JAKARTA, KOMPAS.com - Polda Metro Jaya akan menyelidiki laporan dugaan penyekapan terhadap Ilma Sani Fitriana (33), anak penulis Ahmad Bahar.
Dalam kasus ini, Ilma melaporkan Ketua Umum GRIB Jaya Rosario de Marshall alias Hercules terkait dugaan perampasan kemerdekaan seseorang dan penyanderaan.
Kabid Humas Polda Metro Jaya Kombes Pol Budi Hermanto mengatakan, laporan tersebut telah diterima polisi pada Jumat (22/5/2026) sekitar pukul 14.00 WIB.

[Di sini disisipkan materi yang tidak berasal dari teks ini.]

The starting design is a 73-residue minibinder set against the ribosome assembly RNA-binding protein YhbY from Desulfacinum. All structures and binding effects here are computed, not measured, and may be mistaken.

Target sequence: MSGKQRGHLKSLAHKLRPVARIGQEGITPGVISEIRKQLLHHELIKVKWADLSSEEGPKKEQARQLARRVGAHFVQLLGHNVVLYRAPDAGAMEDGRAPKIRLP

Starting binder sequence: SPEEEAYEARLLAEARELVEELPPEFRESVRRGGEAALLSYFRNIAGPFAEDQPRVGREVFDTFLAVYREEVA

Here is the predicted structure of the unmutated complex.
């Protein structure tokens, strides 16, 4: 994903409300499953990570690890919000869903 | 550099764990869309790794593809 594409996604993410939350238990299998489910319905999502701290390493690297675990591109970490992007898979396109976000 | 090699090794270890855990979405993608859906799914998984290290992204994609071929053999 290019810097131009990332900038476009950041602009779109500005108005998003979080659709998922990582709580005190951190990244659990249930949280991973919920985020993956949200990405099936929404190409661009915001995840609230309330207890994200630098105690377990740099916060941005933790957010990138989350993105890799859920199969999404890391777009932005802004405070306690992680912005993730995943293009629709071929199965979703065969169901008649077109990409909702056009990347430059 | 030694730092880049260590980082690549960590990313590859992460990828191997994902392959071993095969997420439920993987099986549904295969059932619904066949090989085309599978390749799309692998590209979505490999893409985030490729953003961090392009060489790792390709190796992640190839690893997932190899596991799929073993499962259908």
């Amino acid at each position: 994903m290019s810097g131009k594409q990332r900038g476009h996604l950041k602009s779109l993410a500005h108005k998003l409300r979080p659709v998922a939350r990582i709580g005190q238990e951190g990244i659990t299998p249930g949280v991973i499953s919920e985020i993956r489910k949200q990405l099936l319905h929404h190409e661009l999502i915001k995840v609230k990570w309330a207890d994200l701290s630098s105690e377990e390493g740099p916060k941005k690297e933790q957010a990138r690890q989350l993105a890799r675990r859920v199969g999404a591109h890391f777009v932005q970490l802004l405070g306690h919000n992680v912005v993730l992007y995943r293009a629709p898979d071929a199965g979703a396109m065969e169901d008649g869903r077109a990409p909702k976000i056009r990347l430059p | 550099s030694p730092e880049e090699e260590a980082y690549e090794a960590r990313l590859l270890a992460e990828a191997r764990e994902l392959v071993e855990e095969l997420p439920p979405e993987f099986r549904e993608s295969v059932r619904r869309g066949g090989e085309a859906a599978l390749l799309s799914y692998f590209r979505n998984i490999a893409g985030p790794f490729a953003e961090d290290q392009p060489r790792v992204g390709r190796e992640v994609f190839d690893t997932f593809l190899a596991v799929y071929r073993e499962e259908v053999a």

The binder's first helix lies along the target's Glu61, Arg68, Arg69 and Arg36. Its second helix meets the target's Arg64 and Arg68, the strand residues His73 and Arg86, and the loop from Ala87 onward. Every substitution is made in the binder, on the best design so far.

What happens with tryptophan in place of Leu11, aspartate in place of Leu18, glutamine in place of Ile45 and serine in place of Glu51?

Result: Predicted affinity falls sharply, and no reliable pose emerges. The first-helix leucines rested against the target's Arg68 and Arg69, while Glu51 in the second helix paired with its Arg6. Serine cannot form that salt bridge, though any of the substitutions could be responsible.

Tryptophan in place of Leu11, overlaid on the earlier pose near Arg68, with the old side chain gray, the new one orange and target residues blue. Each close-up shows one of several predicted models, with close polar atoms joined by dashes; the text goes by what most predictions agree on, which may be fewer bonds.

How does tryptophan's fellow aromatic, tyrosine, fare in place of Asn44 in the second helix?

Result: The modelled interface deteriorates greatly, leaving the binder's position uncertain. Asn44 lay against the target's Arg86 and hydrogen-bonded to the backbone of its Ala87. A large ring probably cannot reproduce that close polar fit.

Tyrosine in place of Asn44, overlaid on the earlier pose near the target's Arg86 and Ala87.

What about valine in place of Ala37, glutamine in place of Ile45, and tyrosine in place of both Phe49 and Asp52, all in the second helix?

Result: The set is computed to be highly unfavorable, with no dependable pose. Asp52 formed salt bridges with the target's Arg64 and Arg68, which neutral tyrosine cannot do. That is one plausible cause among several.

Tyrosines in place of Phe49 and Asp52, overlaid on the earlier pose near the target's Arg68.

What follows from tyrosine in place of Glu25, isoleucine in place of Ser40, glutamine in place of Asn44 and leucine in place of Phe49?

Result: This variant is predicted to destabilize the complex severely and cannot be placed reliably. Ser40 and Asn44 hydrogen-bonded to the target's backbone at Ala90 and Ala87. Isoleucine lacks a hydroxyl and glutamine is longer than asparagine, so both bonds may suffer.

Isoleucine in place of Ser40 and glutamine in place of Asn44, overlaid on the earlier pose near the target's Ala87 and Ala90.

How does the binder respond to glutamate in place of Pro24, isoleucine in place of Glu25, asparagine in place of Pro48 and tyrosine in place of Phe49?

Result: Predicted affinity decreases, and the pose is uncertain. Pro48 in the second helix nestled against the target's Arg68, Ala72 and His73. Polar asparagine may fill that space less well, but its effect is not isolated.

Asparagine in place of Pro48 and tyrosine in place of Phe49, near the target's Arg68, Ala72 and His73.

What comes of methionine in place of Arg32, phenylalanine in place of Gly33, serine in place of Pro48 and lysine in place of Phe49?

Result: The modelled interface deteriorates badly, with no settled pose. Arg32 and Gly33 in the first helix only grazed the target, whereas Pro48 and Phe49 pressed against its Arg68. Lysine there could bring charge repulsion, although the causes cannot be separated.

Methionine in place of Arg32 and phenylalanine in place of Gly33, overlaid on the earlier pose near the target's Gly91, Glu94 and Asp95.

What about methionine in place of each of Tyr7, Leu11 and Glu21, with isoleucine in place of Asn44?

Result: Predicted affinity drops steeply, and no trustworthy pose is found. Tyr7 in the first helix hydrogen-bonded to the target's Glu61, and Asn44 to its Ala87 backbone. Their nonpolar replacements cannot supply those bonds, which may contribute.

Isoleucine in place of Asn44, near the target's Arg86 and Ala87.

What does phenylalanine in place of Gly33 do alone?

“Polda Metro Jaya, di mana pun kepolisian tidak boleh menolak laporan masyarakat. Kepolisian pasti akan melakukan penyelidikan,” ujar Budi kepada awak media, Sabtu (23/5/2026).
Baca juga: Hercules Dipolisikan Anak Ahmad Bahar soal Dugaan Penyekapan, GRIB Jaya: Kami Hormati
Polisi Akan Lakukan Klarifikasi dan Analisis Barang Bukti
Budi menjelaskan, penyelidik akan memanggil pelapor untuk proses klarifikasi, menganalisis barang bukti, hingga melakukan olah tempat kejadian perkara (TKP).
Menurut dia, apabila ditemukan unsur pidana dalam proses penyelidikan dan dilakukan gelar perkara, status penanganan kasus dapat ditingkatkan ke tahap penyidikan.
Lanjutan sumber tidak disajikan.